Topic description: Given an array of n positive integers and a positive integer target .

Find the smallest contiguous subarray [nums ~l~, nums~l+1~​​, ..., nums~r-1~, nums~r~] in the array that satisfies its sum ≥ target, and returns its length. Returns 0 if no matching subarray exists.

For example descriptions, please refer to the official website of LeetCode.

Source: LeetCode
Link: https://leetcode-cn.com/problems/minimum-size-subarray-sum/
The copyright belongs to Lingkou Network. For commercial reprints, please contact the official authorization, and for non-commercial reprints, please indicate the source.

Solution 1: Sliding window

First, judge the special case, if the array is empty, return 0 directly.

Otherwise, the sliding window method is used to determine whether there is the smallest continuous subarray. The specific processing logic is as follows:

• First, declare the left and right boundaries of the sliding window, and use minLen to record the length of the smallest contiguous subarray;
• Traverse the array until the right boundary traverses to the last number position of the original array;
• Calculate the sum of the continuous subarrays of the current range, and judge whether the current sum is smaller than the target. If not, move the left border of the window to the right, and judge whether the current continuous length is the smallest; The right border is shifted to the right.

Finally, judge whether minLen has been found, and return 0 if it does not exist; otherwise, return minLen.

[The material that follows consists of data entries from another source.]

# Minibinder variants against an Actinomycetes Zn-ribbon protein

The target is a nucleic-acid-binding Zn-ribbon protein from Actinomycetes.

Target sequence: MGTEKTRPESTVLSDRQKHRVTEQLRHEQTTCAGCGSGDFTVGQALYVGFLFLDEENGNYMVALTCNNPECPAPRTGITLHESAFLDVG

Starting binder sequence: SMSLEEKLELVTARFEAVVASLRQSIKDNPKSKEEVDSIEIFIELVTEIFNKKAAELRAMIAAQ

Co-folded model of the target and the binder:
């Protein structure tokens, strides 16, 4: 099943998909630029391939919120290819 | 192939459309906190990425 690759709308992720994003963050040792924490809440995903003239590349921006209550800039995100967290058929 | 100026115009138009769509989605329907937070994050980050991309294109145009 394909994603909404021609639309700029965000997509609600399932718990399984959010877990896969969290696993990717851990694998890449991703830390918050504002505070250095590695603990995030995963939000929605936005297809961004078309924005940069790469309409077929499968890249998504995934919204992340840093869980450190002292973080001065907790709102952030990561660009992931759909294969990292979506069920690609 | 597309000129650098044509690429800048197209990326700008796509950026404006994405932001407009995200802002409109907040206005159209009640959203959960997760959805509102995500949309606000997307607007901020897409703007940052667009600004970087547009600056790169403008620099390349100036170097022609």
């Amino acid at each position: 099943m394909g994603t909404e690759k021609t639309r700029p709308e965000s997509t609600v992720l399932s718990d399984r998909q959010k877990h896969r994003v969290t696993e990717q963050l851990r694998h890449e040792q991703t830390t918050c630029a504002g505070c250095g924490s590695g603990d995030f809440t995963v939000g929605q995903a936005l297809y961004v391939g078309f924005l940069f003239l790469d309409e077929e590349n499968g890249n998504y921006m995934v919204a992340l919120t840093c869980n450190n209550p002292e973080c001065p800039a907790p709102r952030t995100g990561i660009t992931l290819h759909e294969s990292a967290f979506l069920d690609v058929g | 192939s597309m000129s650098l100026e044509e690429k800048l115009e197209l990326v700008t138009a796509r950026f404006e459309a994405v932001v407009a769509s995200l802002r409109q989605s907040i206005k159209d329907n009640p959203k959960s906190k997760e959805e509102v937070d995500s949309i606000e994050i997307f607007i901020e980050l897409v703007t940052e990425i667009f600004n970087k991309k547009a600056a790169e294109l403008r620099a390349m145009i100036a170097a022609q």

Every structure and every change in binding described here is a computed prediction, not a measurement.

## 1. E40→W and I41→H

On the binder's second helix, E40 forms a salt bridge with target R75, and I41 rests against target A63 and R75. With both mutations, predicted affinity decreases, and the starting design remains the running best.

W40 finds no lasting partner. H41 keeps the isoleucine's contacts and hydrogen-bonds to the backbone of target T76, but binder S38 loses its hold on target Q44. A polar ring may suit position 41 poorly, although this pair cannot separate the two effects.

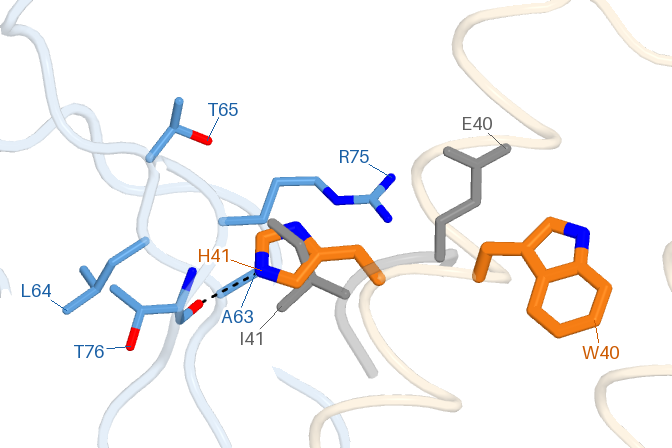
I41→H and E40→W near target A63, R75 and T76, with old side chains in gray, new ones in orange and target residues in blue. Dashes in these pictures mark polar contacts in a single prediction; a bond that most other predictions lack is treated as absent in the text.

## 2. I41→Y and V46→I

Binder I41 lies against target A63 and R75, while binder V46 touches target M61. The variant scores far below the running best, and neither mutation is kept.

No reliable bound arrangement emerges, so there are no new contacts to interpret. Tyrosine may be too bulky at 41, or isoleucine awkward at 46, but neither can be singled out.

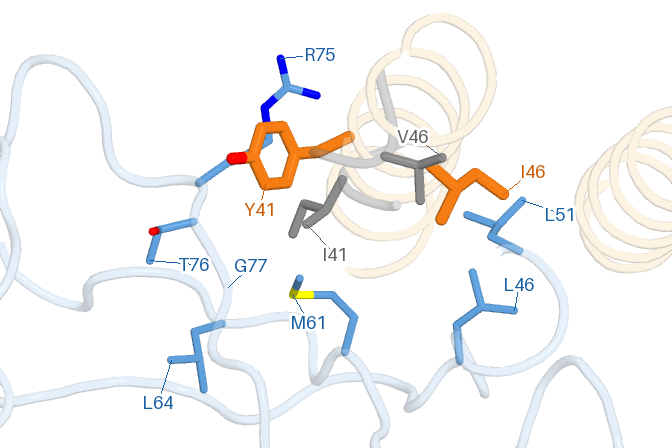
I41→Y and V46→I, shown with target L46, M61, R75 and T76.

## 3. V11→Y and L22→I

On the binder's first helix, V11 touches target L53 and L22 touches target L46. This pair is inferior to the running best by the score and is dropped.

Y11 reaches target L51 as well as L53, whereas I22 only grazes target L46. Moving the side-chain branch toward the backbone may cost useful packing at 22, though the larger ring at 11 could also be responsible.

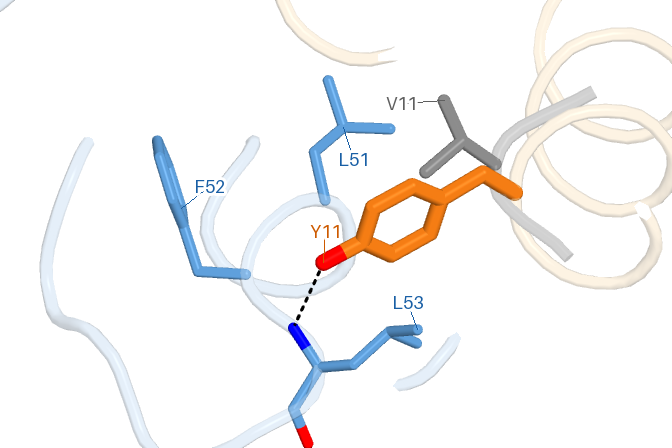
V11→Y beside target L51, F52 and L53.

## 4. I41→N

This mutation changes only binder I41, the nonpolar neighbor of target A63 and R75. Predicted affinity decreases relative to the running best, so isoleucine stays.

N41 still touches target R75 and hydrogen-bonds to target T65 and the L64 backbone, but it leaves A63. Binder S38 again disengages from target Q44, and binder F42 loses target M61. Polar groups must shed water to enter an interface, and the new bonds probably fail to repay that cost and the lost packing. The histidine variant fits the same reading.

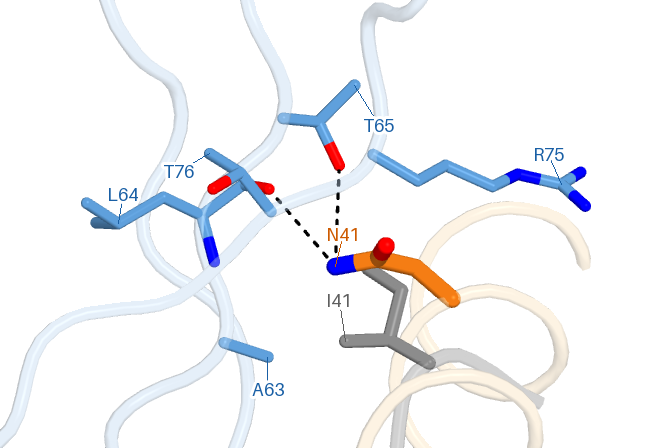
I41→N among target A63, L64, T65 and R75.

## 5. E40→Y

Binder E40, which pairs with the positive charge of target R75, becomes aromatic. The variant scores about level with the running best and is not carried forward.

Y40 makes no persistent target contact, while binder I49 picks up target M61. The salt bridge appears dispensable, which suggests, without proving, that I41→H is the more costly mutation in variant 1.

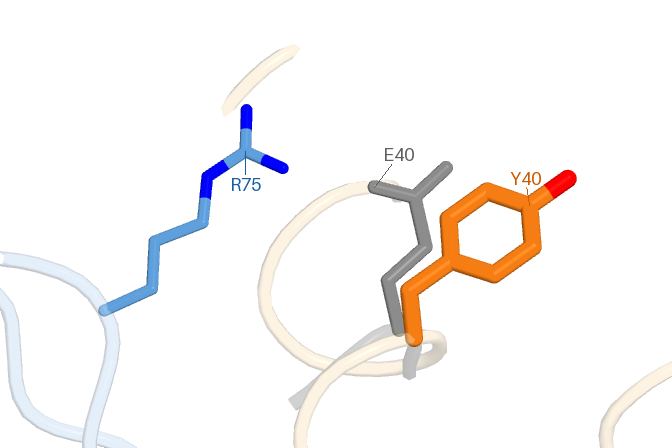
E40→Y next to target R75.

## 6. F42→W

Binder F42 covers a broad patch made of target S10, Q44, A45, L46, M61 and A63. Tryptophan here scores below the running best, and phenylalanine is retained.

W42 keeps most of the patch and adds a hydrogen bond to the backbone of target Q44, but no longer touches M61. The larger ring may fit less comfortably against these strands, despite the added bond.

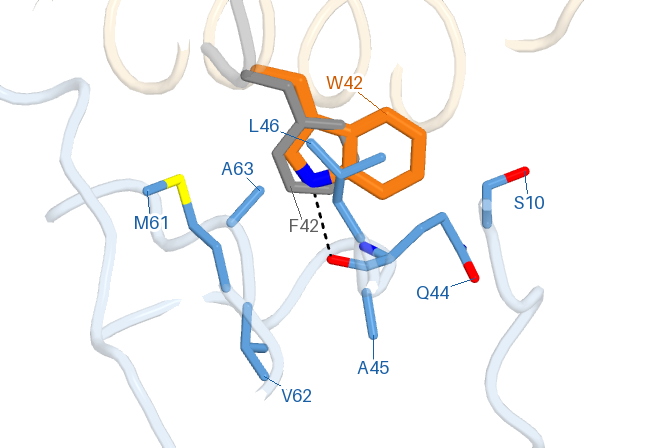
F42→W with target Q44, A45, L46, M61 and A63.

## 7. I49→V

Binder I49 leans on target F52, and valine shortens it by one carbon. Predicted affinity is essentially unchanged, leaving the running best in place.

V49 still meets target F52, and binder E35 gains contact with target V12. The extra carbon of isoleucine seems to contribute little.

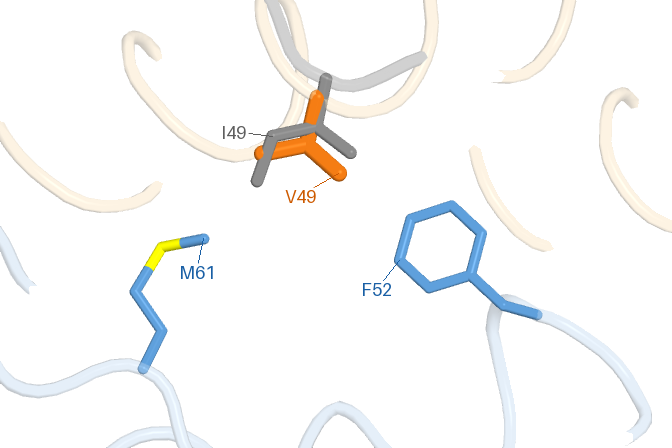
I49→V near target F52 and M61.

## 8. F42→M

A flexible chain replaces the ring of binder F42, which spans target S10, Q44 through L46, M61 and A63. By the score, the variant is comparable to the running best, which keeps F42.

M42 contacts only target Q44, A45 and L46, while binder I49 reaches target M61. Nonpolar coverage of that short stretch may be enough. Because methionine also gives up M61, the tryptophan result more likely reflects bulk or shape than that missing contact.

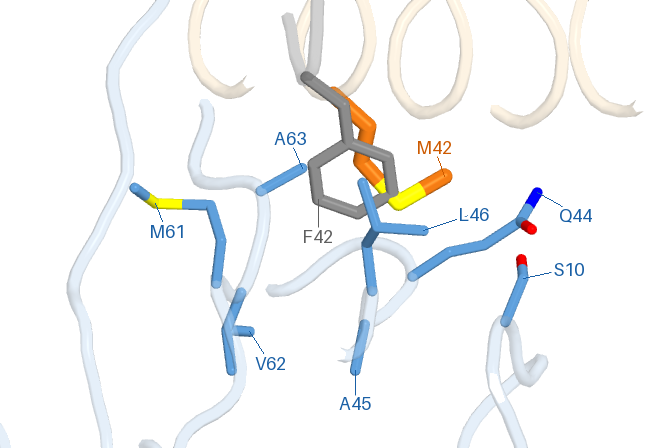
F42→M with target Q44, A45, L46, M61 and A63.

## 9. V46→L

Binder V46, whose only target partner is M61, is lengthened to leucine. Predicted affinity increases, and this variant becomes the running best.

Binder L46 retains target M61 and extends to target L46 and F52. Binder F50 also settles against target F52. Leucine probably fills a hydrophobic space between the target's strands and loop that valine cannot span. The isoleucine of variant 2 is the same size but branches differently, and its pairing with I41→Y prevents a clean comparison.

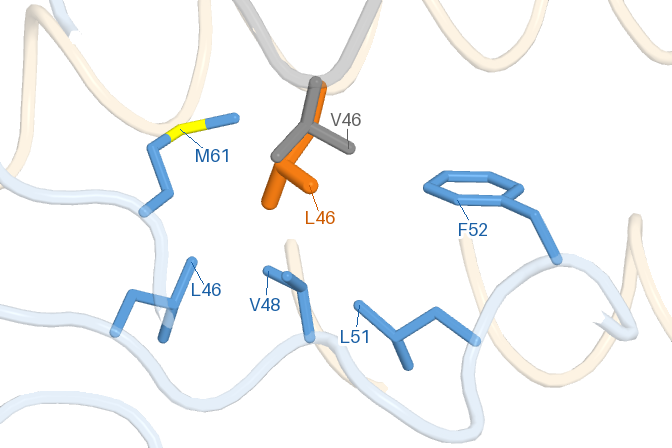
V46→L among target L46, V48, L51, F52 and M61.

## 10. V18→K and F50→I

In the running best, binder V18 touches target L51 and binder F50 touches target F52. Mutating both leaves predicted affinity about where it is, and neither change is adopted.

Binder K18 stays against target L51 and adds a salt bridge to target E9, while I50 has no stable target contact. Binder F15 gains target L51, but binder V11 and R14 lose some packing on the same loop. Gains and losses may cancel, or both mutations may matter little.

 public class LeetCode_209 {
    /**
     * 滑动窗口
     *
     * @param target 目标值
     * @param nums   原数组
     * @return
     */
    public static int minSubArrayLen(int target, int[] nums) {
        // 如果数组为空，直接返回0
        if (nums == null || nums.length == 0) {
            return 0;
        }
        // 记录最小的连续子数组的长度
        int minLen = Integer.MAX_VALUE;
        // 滑动窗口的左右边界
        int left = 0, right = 0;
        // 遍历直到右边界遍历到原数组的最后一个数字位置
        while (right < nums.length) {
            int sum = 0;
            // 计算当前范围的连续子数组的和
            for (int i = left; i <= right; i++) {
                sum += nums[i];
            }
            // 判断当前的和是否比target小，如果不小于，则将窗口的左边界右移，并且判断当前的连续长度是否是最小的；如果小于，则将窗口的右边界右移
            if (sum >= target) {
                minLen = Math.min(minLen, right - left + 1);
                left++;
            } else {
                right++;
            }
        }

        if (minLen == Integer.MAX_VALUE) {
            return 0;
        }
        return minLen;
    }

    public static void main(String[] args) {
        // 测试用例一，期望输出： 2
        System.out.println(minSubArrayLen(7, new int[]{2, 3, 1, 2, 4, 3}));
        // 测试用例二，期望输出： 0
        System.out.println(minSubArrayLen(11, new int[]{1, 1, 1, 1, 1, 1, 1, 1}));
    }
}

[Daily Message] Life is like climbing a mountain, but finding a way to a mountain is a learning process. During this process, we should learn to be firm and calm, and learn how to find vitality from panic.